ABOUT THIS TASK: How many lines in the records below contain the word "helical"? Give only the number.

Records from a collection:

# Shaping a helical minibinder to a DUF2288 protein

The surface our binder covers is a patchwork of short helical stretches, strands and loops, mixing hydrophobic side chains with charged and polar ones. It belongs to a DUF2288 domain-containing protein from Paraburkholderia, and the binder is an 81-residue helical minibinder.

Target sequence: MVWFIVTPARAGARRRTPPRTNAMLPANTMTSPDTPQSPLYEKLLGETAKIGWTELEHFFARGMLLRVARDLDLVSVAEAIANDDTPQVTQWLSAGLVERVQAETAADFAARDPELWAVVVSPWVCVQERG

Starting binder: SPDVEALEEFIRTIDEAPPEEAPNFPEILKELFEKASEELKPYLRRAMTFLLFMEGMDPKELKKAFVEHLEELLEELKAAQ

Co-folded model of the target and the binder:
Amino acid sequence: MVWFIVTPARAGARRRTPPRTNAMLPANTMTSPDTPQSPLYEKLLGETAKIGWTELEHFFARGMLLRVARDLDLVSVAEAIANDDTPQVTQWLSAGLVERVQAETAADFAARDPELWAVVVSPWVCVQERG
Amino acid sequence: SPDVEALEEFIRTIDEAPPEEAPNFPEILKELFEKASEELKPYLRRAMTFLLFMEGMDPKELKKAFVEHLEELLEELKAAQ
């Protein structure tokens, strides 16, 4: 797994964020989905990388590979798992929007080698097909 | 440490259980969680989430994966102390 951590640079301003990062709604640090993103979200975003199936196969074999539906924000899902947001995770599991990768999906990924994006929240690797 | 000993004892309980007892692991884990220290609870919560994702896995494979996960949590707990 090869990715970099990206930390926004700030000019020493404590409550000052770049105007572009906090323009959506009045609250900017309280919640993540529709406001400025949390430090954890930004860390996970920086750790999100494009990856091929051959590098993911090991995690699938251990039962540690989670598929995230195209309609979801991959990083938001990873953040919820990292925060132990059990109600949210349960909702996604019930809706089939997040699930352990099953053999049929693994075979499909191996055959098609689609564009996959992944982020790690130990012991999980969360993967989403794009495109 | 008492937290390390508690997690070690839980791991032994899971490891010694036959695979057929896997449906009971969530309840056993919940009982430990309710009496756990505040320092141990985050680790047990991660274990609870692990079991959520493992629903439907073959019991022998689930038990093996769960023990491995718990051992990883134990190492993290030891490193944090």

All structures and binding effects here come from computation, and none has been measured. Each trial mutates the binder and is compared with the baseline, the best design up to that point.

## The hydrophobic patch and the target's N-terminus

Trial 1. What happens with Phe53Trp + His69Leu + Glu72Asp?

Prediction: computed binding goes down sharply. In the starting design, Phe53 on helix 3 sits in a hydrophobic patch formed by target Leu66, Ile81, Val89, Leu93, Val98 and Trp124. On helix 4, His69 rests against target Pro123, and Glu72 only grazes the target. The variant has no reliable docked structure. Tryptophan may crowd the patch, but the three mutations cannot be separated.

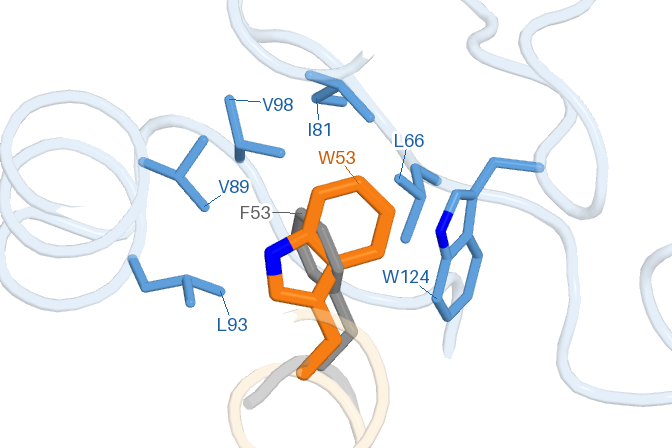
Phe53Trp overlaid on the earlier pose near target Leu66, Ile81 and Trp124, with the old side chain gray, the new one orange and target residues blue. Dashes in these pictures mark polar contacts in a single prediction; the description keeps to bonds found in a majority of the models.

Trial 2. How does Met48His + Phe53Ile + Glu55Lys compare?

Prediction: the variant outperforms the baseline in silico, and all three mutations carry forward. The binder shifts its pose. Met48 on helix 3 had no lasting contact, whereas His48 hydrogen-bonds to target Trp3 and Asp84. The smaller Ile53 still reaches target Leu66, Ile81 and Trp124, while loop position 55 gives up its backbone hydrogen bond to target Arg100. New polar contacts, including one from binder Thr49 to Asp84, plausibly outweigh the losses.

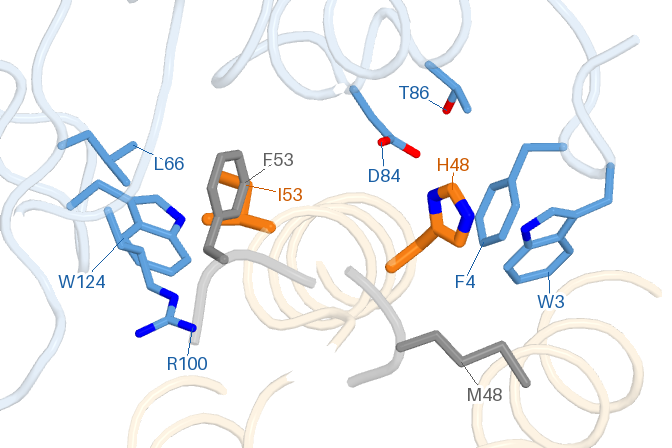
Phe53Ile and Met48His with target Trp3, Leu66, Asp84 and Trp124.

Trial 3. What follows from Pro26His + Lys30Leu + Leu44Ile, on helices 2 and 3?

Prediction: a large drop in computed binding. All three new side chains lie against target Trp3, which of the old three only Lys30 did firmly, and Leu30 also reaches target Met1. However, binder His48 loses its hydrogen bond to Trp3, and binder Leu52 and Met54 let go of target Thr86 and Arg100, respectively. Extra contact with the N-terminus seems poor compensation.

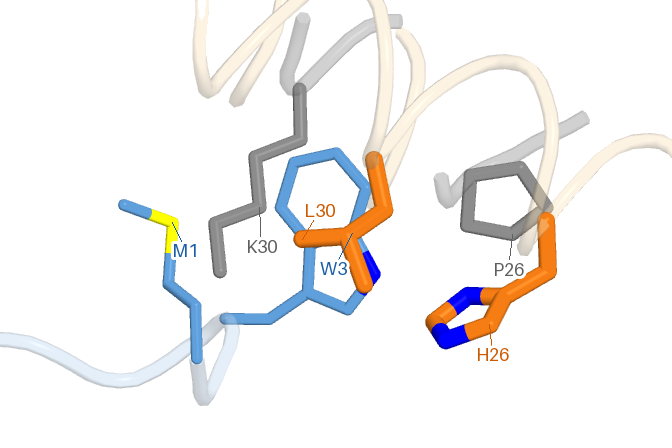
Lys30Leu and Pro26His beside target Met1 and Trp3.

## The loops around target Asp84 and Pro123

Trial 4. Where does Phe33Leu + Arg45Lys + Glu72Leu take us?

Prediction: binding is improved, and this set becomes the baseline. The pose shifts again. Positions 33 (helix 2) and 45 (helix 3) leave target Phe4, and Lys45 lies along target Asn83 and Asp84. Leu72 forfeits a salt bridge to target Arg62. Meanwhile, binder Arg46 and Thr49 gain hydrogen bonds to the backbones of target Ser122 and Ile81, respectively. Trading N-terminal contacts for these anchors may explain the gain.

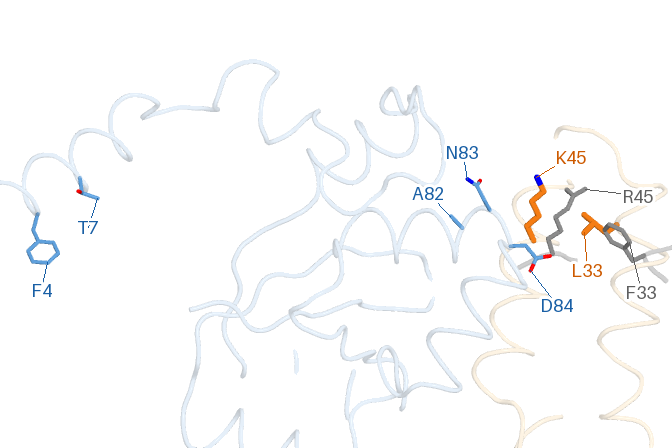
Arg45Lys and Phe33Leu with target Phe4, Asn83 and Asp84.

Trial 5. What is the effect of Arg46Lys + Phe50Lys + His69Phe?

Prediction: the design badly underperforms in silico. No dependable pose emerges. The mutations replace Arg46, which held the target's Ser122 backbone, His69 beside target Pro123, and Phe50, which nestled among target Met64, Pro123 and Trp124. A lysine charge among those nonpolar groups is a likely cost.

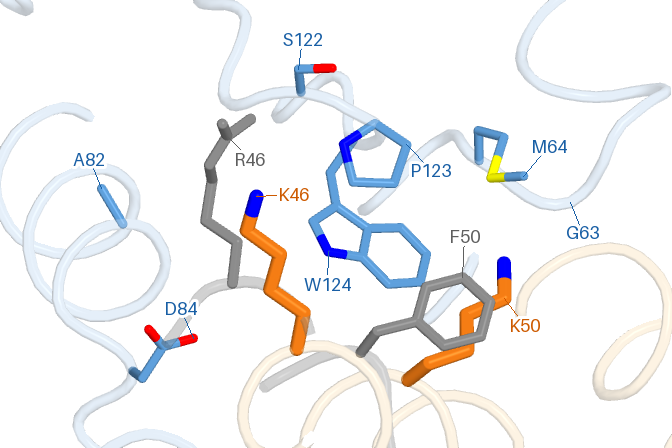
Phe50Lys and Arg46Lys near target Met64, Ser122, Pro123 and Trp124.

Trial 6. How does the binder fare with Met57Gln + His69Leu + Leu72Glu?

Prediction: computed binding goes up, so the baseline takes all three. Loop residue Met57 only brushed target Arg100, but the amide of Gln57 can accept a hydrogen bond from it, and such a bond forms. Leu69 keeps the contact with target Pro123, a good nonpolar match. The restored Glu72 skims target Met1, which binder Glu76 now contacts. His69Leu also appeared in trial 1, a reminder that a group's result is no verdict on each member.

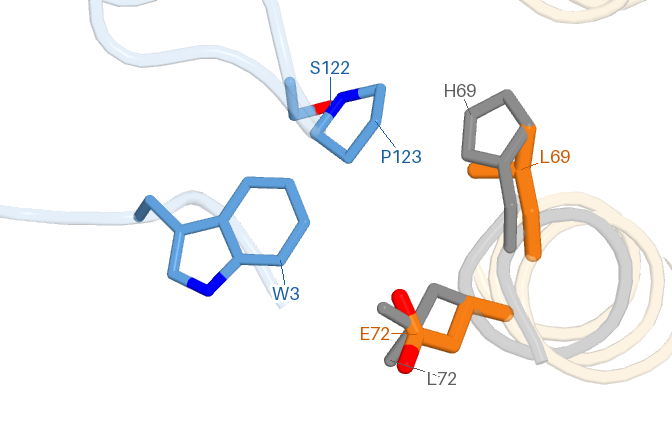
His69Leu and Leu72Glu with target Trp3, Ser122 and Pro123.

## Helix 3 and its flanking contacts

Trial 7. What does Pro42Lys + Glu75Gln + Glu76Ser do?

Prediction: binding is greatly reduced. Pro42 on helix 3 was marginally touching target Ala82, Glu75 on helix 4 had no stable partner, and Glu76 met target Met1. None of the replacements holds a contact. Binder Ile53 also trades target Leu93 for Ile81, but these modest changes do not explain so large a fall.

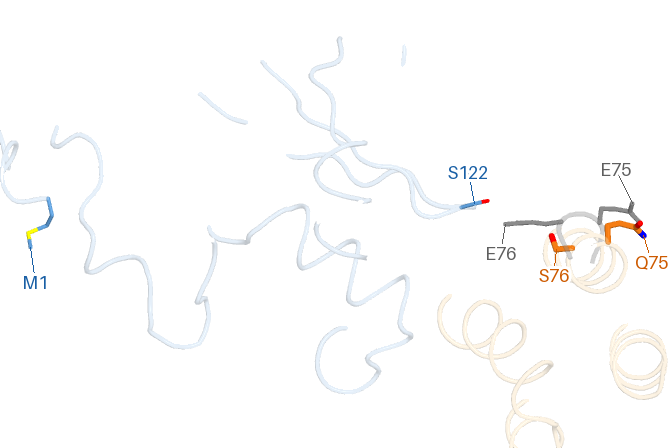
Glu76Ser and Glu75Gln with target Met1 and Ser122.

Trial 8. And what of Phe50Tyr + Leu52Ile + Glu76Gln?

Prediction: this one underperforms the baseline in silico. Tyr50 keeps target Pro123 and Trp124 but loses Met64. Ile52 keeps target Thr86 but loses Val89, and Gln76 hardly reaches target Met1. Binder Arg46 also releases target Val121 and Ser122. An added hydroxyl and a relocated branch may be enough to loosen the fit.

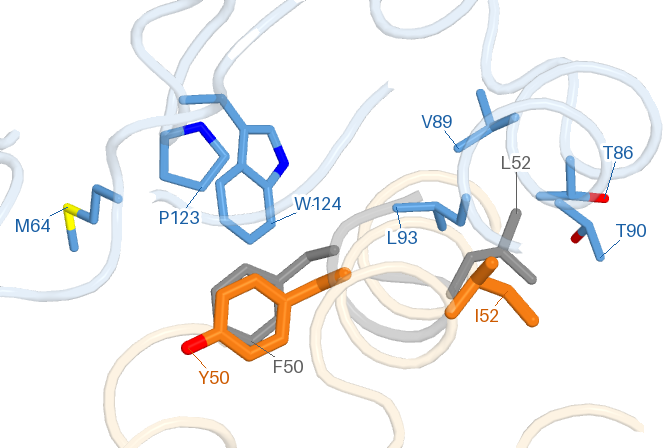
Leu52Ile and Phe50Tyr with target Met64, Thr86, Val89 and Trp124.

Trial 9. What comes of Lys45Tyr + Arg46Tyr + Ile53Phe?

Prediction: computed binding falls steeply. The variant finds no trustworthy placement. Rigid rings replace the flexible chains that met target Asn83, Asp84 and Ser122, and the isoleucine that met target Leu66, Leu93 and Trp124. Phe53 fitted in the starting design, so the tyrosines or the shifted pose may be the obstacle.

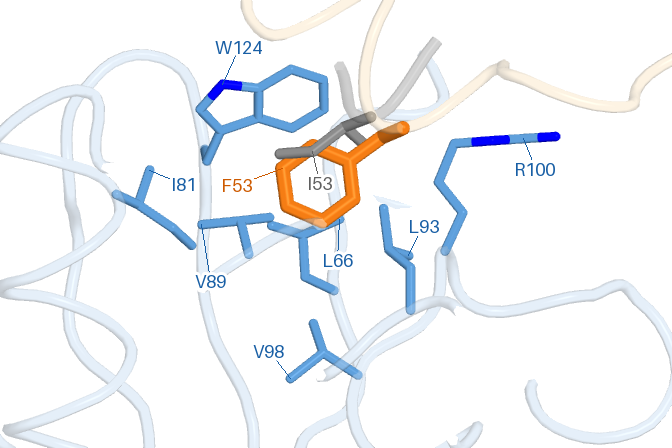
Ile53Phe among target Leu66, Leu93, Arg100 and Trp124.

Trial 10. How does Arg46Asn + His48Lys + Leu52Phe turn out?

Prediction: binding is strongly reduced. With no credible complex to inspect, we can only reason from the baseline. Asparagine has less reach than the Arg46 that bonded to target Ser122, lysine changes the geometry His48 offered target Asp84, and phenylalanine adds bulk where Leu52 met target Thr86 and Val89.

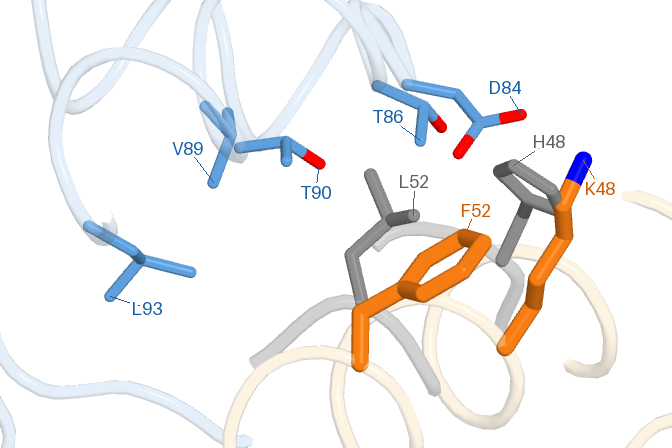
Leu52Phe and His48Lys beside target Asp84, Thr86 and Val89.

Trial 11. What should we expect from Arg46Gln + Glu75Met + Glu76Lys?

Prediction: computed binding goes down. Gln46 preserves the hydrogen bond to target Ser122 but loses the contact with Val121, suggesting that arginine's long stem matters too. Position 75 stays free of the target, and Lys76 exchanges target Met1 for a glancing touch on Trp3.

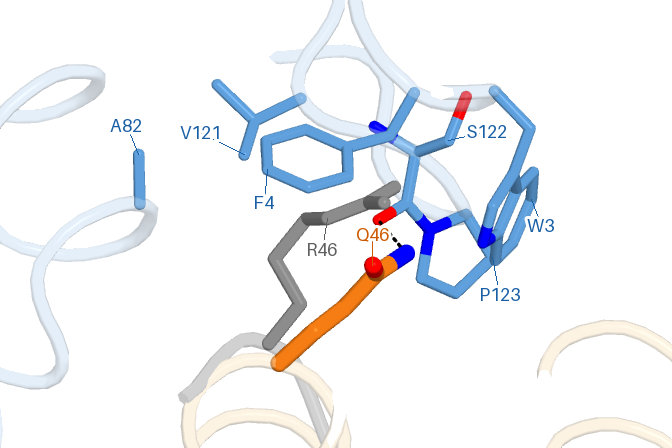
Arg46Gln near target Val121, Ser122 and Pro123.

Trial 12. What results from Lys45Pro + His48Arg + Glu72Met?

RESULT OF THIS TASK: 2